▶ [DATA IN THIS EXERCISE]
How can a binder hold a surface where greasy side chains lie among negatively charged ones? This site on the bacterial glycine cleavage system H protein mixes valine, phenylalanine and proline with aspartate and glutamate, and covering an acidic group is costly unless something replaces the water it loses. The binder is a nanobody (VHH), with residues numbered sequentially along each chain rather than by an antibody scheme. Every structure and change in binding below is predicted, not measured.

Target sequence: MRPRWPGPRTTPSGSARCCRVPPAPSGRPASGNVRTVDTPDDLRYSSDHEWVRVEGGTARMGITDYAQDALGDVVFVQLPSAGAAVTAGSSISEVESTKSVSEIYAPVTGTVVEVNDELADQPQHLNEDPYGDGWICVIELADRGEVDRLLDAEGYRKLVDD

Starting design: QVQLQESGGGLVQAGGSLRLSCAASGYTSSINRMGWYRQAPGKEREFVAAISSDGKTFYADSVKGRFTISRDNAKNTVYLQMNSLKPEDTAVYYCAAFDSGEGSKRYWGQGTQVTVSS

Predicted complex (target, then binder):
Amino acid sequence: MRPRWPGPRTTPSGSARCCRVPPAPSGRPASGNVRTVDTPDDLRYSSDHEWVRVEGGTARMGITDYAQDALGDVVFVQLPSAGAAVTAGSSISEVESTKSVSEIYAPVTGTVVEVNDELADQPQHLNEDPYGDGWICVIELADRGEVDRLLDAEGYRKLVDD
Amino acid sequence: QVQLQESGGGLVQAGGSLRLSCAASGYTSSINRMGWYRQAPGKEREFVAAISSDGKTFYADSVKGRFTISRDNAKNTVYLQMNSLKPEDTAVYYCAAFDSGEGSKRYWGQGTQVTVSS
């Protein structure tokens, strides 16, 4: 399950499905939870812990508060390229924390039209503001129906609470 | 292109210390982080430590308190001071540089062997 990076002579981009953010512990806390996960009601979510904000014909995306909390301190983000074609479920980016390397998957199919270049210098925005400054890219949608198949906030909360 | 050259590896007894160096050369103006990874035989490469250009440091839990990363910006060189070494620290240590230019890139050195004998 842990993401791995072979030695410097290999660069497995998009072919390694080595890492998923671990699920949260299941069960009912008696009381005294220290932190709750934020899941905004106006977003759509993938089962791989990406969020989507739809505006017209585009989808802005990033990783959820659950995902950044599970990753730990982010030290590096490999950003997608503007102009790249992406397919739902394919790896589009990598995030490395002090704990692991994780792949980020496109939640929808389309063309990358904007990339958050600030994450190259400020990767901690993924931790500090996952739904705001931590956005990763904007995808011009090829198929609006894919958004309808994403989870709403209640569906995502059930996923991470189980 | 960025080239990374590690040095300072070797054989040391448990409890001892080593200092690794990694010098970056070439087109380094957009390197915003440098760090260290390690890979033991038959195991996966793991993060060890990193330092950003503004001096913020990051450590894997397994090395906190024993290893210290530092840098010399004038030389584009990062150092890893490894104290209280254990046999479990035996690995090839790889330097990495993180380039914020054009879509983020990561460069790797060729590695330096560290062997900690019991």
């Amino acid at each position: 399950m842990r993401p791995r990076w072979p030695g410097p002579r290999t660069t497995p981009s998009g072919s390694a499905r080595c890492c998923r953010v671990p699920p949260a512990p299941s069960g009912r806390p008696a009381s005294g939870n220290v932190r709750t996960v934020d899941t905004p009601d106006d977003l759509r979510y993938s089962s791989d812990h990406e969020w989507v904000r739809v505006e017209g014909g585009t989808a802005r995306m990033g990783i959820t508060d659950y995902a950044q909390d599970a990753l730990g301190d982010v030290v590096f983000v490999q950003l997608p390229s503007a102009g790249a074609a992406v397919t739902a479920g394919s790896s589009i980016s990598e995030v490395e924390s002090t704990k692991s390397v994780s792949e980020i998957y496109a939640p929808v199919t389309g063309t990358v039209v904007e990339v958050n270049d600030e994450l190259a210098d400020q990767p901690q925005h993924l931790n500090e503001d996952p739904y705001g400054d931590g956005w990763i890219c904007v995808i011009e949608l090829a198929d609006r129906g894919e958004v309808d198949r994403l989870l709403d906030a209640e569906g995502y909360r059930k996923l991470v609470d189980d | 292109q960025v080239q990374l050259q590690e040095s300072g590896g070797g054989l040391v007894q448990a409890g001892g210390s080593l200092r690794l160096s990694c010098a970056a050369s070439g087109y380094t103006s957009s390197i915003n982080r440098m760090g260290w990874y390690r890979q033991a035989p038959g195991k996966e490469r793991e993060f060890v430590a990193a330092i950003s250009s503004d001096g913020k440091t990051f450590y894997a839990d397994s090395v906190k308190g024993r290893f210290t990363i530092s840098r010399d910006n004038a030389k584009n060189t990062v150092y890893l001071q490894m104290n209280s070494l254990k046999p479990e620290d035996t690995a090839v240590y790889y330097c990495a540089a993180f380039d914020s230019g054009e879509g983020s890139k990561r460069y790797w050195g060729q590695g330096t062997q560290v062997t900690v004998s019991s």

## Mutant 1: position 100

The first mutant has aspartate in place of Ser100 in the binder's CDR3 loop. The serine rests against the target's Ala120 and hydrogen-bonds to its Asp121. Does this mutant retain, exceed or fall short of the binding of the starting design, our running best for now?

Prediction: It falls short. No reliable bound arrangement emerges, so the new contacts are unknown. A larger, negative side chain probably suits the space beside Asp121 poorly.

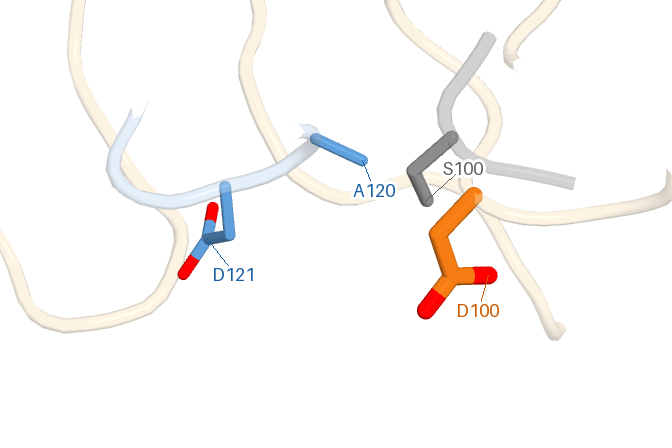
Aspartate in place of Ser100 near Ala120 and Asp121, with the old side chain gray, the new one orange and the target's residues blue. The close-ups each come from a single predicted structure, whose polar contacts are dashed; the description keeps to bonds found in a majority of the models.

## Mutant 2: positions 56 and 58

---

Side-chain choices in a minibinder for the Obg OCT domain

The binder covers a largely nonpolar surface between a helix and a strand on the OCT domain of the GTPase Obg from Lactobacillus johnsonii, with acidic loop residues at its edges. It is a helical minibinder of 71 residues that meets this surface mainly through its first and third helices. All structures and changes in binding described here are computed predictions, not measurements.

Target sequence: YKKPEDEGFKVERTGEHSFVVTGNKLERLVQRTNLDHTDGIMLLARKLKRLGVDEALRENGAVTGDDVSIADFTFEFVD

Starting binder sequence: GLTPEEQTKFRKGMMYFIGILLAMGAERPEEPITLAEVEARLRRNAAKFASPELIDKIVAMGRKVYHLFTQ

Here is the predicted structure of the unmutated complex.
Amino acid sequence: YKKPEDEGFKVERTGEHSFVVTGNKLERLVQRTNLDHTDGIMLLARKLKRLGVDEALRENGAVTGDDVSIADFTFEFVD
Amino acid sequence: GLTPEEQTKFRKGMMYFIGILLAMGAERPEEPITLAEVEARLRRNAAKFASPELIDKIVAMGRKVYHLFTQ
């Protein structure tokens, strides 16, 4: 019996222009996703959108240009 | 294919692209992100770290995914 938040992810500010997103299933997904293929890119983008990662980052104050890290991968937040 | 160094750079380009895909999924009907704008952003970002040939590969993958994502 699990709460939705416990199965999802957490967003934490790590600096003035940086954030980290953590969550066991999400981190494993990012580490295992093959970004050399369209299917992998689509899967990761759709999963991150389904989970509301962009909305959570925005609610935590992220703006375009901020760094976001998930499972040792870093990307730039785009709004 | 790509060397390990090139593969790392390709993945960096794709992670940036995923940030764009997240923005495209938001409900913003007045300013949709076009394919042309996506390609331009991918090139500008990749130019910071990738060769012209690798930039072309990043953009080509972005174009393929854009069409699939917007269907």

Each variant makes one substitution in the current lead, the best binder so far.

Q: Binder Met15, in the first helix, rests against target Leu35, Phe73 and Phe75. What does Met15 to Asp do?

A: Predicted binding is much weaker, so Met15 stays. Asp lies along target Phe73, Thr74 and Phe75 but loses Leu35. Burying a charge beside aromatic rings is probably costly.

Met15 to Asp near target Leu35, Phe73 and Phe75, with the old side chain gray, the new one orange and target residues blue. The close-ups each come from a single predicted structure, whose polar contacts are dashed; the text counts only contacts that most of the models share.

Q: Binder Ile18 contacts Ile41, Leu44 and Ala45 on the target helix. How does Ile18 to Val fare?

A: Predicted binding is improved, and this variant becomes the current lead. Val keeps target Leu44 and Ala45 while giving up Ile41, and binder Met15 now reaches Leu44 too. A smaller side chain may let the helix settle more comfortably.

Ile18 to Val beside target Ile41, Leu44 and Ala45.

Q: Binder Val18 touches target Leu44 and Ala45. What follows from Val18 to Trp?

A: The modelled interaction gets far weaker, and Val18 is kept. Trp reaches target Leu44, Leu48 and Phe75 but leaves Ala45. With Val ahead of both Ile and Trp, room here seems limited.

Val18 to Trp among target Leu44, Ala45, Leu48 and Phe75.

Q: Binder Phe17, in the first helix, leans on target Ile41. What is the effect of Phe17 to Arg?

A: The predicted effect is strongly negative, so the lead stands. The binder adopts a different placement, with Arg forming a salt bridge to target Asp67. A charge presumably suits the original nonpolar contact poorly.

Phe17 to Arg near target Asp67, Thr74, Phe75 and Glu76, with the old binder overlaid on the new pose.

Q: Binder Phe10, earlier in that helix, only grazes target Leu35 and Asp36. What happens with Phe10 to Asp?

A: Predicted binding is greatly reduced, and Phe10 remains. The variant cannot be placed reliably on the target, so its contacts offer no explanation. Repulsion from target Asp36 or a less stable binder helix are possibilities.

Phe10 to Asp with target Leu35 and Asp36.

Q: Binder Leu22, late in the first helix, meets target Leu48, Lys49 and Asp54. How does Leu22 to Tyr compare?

▶ [TASK REQUIREMENTS]
Using the records above, copy word for word the line with "A: The modelled", the line with "Q: Binder Leu22, late", and every line between them.

▶ [SOLUTION TO THE PROBLEM]
A: The modelled interaction gets far weaker, and Val18 is kept. Trp reaches target Leu44, Leu48 and Phe75 but leaves Ala45. With Val ahead of both Ile and Trp, room here seems limited.

Val18 to Trp among target Leu44, Ala45, Leu48 and Phe75.

Q: Binder Phe17, in the first helix, leans on target Ile41. What is the effect of Phe17 to Arg?

A: The predicted effect is strongly negative, so the lead stands. The binder adopts a different placement, with Arg forming a salt bridge to target Asp67. A charge presumably suits the original nonpolar contact poorly.

Phe17 to Arg near target Asp67, Thr74, Phe75 and Glu76, with the old binder overlaid on the new pose.

Q: Binder Phe10, earlier in that helix, only grazes target Leu35 and Asp36. What happens with Phe10 to Asp?

A: Predicted binding is greatly reduced, and Phe10 remains. The variant cannot be placed reliably on the target, so its contacts offer no explanation. Repulsion from target Asp36 or a less stable binder helix are possibilities.

Phe10 to Asp with target Leu35 and Asp36.

Q: Binder Leu22, late in the first helix, meets target Leu48, Lys49 and Asp54. How does Leu22 to Tyr compare?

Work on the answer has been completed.